Collected data:
=-=-=
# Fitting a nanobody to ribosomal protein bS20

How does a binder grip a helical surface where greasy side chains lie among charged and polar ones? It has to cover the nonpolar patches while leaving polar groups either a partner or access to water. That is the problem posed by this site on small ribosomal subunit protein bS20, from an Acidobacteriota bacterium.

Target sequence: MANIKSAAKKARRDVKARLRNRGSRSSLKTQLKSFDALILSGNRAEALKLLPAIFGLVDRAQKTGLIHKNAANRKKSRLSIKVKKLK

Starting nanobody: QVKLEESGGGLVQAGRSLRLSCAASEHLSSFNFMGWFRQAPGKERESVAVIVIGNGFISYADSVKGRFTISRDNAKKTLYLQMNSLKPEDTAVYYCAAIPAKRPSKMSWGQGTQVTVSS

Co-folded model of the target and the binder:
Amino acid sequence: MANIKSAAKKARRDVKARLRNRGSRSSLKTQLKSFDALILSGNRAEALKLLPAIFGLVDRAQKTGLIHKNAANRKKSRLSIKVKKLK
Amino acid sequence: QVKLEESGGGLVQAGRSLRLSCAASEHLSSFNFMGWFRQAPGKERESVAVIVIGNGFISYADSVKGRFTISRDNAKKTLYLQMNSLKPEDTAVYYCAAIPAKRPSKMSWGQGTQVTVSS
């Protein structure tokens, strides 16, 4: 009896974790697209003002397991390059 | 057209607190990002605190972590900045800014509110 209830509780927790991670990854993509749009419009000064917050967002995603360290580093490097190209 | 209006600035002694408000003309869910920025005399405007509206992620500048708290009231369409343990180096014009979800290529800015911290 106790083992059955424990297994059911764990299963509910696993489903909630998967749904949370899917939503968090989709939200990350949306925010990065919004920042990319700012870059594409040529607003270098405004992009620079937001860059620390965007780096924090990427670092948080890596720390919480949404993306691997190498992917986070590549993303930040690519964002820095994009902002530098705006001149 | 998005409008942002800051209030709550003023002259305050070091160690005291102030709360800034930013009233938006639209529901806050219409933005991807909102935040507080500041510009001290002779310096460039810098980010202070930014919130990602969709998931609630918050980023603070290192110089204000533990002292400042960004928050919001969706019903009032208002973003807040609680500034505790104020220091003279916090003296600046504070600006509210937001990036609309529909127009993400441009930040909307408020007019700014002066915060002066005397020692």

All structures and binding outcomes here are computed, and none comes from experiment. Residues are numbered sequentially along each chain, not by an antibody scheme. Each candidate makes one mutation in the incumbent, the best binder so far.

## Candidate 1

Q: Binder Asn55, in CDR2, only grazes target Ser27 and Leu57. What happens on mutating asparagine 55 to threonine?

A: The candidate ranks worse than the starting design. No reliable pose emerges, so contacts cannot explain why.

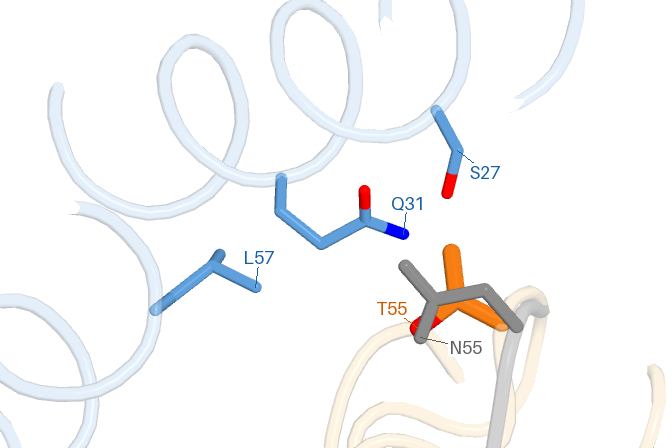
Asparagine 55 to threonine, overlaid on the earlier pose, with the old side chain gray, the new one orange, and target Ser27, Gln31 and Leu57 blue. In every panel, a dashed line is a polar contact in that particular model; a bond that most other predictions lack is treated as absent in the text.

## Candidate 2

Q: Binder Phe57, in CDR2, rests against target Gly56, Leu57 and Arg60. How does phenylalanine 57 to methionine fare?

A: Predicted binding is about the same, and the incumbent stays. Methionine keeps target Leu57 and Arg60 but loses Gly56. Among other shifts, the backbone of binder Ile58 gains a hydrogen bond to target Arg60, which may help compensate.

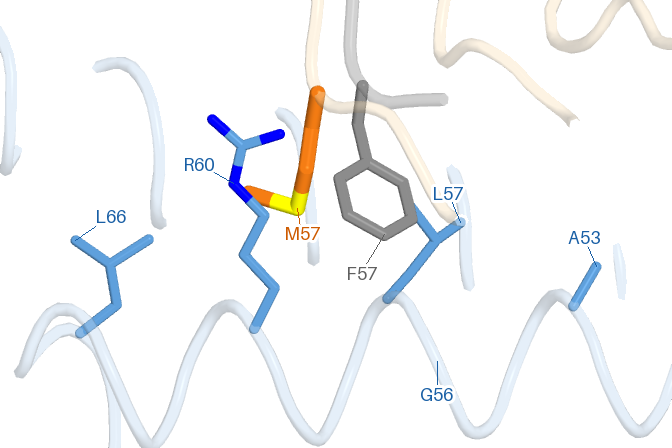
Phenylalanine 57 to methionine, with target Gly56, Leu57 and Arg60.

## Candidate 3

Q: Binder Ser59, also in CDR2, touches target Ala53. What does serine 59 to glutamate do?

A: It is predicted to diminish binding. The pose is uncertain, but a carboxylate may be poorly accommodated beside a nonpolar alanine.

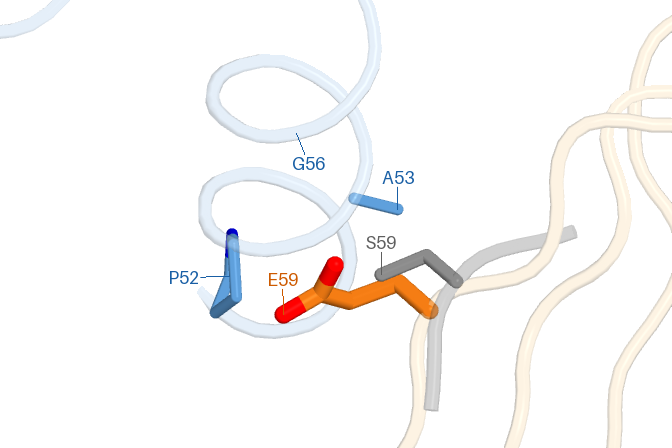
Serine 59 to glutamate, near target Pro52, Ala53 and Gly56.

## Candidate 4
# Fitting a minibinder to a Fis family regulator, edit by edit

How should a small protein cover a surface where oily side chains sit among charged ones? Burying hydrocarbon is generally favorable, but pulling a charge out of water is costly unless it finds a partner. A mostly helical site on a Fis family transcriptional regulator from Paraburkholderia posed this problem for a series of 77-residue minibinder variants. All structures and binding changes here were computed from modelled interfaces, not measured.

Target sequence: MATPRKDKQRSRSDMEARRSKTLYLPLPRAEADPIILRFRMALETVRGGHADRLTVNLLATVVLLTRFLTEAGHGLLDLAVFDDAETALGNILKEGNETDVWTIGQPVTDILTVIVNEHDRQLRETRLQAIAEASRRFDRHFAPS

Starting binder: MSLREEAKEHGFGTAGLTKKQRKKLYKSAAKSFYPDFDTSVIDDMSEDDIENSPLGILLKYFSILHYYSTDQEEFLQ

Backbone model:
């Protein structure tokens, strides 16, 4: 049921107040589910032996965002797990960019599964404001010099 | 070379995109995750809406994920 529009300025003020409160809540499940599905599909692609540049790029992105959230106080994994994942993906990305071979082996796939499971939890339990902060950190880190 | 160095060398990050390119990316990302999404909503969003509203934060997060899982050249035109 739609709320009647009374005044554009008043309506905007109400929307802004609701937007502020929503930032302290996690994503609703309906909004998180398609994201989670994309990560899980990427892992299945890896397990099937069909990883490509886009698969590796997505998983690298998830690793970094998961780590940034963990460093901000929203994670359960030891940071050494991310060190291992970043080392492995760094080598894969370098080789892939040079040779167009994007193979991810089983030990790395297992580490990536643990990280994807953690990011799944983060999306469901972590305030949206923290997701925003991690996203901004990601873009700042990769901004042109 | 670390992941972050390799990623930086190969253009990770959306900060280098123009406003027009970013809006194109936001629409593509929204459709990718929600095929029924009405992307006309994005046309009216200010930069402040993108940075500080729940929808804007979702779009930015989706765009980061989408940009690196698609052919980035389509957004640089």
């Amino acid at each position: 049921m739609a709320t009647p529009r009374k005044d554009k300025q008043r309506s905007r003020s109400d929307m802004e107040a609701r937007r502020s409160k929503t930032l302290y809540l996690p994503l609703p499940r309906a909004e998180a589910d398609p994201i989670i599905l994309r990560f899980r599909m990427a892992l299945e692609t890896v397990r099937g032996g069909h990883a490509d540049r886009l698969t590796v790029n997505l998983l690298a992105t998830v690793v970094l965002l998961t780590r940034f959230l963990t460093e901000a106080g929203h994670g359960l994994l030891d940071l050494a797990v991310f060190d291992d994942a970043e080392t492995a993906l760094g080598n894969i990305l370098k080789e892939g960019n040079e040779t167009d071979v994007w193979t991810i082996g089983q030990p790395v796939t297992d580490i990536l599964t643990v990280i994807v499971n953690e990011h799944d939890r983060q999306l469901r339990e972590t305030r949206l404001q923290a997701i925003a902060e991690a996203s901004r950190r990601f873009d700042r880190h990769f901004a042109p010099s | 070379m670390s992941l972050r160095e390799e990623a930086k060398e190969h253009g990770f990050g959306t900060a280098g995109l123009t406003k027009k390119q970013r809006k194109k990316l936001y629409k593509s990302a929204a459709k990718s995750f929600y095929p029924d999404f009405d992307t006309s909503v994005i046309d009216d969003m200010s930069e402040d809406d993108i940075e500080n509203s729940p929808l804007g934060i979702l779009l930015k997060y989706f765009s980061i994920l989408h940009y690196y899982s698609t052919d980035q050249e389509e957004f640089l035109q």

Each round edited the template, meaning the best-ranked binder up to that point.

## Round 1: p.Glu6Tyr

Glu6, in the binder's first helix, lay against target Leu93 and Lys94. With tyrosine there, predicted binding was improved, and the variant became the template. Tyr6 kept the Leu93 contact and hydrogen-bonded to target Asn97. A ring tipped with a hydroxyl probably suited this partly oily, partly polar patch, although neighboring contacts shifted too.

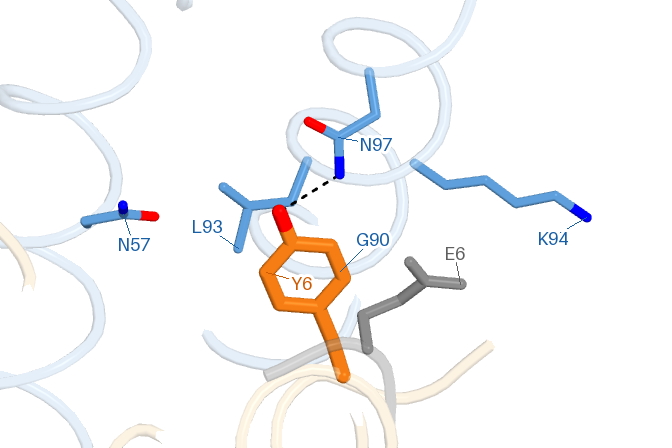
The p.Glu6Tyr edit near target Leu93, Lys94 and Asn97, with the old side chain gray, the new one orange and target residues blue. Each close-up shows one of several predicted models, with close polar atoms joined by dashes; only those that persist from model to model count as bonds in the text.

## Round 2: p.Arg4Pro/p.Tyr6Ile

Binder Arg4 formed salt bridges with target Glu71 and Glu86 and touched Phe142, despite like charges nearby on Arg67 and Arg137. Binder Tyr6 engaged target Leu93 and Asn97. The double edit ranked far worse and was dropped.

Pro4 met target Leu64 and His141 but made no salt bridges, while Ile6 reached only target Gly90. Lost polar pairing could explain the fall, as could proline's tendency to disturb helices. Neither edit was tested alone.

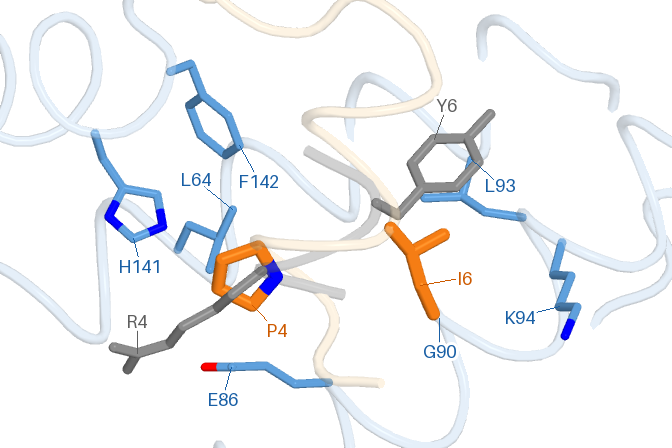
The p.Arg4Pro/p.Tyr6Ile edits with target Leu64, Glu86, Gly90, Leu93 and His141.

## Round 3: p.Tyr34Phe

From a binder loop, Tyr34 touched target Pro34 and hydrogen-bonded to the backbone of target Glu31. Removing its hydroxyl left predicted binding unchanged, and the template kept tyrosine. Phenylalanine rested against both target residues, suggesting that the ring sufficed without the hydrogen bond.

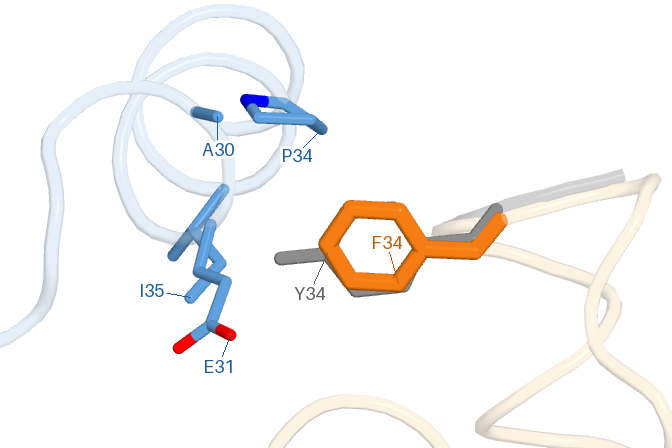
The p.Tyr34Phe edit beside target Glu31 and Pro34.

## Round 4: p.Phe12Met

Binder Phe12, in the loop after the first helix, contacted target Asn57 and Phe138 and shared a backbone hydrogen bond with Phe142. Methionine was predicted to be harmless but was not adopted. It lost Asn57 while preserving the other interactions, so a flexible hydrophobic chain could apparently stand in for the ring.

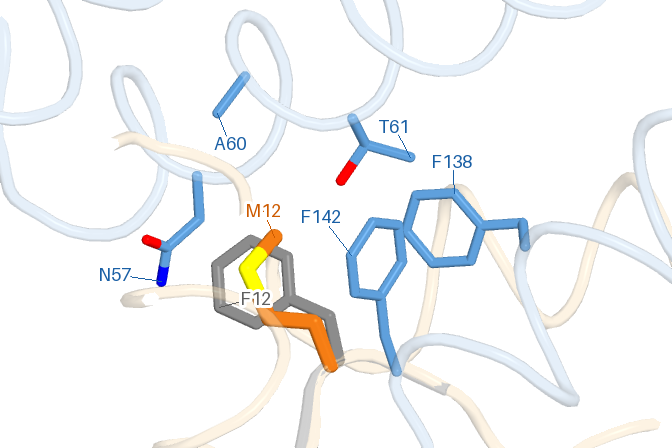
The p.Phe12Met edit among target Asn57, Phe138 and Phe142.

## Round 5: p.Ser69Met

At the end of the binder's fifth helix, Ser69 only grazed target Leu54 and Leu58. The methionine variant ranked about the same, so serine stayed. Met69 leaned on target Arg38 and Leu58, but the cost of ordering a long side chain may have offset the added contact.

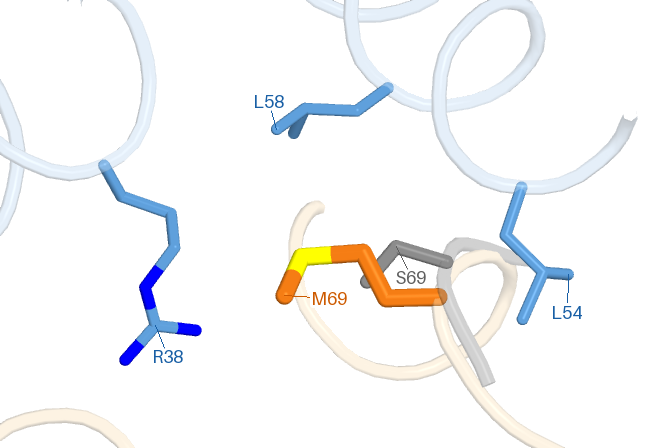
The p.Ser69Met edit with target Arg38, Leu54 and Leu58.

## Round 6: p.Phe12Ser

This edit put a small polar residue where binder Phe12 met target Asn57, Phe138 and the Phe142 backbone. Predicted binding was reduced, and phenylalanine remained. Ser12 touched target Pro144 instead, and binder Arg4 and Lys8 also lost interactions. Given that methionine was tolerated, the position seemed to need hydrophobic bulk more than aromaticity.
=-=-=
• Work order:
Leaving pictures out, output the lines of the data above from the one with "## Round 4: p.Phe12Met" through the one with "## Round 5: p.Ser69Met", word for word.

• The answer:
## Round 4: p.Phe12Met

Binder Phe12, in the loop after the first helix, contacted target Asn57 and Phe138 and shared a backbone hydrogen bond with Phe142. Methionine was predicted to be harmless but was not adopted. It lost Asn57 while preserving the other interactions, so a flexible hydrophobic chain could apparently stand in for the ring.

The p.Phe12Met edit among target Asn57, Phe138 and Phe142.

## Round 5: p.Ser69Met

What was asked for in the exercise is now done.